Furthermore, the present case seemed to suggest that the increase of inflammatory marker in AMI patients with PCIS had potential association with PCI-related CMD and the subsequent persistent focal myocardial injury. According to the evidences from animal models [6] and clinical study [7], cardiac neutrophil activation along with the release of proinflammatory cytokines will cause damage to the microvascular endothelial and pericardial/pleural mesothelial cells. And this may finally result in CMD and pleural pericarditis along with myocardial ischemia and reperfusion. In addition, Frohlich GM et al. [8] and Robbers LF et al. [9] have also demonstrated recently that inflammatory responses due to perfusion injury stimulates the production of chemokines, cytokines, and adhesion molecules, which is probably associated with CMD and coronary microvascular obstruction. This further contributes to the development of myocardial no-reflow and myocardial hematoma. According to the report of Jin-Seok Park et al. [5], in a patient with PCIS after a successful PCI, there were some red blood cells present in the drained pericardial effusion. This suggested that the myocardial hematoma due to PCI-related CMD is likely to cause leakage of the blood into the pericardial space and thus plays an important role in the pathogenesis of PCIS.

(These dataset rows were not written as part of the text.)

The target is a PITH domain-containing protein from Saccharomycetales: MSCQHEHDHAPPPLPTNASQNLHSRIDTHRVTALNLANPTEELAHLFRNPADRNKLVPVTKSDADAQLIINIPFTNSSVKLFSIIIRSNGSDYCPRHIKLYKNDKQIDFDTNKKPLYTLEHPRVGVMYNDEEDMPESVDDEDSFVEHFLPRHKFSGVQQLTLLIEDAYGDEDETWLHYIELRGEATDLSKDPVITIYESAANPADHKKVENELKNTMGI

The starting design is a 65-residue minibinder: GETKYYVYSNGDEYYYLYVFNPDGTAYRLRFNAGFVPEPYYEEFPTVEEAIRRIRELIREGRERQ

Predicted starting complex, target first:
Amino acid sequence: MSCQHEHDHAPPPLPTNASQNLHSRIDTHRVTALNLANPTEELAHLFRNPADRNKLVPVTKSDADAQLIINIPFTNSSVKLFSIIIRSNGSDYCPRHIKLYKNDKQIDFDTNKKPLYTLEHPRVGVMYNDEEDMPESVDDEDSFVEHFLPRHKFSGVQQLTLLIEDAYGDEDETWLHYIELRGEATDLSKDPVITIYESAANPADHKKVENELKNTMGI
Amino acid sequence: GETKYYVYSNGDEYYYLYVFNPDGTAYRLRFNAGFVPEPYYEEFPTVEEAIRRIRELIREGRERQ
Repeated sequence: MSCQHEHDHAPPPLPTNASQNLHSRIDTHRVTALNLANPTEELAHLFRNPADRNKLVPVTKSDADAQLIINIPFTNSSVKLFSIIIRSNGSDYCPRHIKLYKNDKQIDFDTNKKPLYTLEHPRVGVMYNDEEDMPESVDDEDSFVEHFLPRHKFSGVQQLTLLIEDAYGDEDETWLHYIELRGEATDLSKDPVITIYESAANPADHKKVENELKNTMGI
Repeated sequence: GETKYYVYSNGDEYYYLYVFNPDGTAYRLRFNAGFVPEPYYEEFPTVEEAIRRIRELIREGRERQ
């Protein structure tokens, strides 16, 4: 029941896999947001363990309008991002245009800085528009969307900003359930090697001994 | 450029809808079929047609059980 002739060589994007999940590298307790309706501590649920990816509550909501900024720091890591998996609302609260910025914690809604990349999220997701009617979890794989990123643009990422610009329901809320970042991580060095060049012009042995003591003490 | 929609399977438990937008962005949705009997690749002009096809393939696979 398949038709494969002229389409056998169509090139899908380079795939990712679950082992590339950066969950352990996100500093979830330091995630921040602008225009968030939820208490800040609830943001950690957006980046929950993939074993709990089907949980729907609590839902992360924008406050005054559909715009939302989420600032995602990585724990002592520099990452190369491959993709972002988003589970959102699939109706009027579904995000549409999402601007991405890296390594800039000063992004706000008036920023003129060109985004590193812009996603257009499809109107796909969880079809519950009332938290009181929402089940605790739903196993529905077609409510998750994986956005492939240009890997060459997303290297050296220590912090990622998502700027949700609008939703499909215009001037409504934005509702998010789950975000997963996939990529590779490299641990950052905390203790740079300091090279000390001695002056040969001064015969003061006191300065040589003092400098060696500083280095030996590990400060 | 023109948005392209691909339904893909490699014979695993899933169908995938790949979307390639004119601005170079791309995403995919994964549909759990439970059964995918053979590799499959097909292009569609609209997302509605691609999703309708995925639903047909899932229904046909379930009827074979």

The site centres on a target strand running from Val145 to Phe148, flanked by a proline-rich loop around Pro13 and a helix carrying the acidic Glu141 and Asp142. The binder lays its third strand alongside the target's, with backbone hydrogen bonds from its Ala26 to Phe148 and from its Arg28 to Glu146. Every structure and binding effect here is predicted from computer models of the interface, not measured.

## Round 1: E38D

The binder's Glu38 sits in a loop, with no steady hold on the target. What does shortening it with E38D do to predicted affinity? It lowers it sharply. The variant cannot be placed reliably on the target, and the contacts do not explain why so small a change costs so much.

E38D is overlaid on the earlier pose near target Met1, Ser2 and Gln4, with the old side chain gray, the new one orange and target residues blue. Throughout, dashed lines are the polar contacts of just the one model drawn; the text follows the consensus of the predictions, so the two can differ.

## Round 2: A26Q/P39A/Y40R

The risk factors of microcirculatory dysfunction included smoking, obesity, hyperlipidemia, hyperuricemia, diabetes and chronic kidney disease (CKD) besides AMI. It has been found that the long-term present of stimulating signals which can induce endothelial injury may mediate the DNA methylation of chromosomes, leading to changes in chromosomal structure and function and enhancing the regulatory effect of stress signals on the signaling pathways related to endothelial injury [10]. Chromosome remodeling of endothelial cells may be caused by long-term smoking of this patient, who was thus susceptible to endothelial damage with a “metabolic memory effect”. The above situation can enhance the I/R-related endothelial damage after PCI, resulting in severe impairment of coronary microcirculatory structure and coronary flow reserve/diastolic function. It has been reported by Matteo et al. [11] that CKD can promote microcirculatory dysfunction and lead to a decrease in diastolic dysfunction and cardiac reserve function impairment. Our patient showed a persistent increase of cTnT even after the infarct-related artery (IRA) was opened by PCI. This possibly resulted from myocardial focal necrosis caused by cigarette smoking-aggravated microcirculatory dysfunction and a decrease in myocardial blood flow perfusion.

Besides, in the present case, the level of inflammatory marker also matched up with the consistent elevation of cTnT, which was probably associated with the persistent focal myocardial injury due to CMD. This agrees with the recent studies reported by Vilahur G et al. [12], who showed that extensive necrosis of ischemic cardiomyocytes in hypoperfused myocardium might activate the innate immune response, triggering an increase of compensatory inflammation. At present,the correlation between perioperative PCIS and CMD  in AMI needs to be further explored.

In conclusions, findings in the present case seemed to suggest that excessive inflammatory reaction and CMD triggered by PCI-related ischemia-reperfusion injury may be the potential reciprocal causation of PCIS. So we should pay more attention to the severe inflammatory reaction and CMD resulting from cardiac ischemia-reperfusion injury in an AMI patient with risk factors of endothelial dysfunction, although this condition poses a real challenge, especially in the PCIS-predisposed individuals.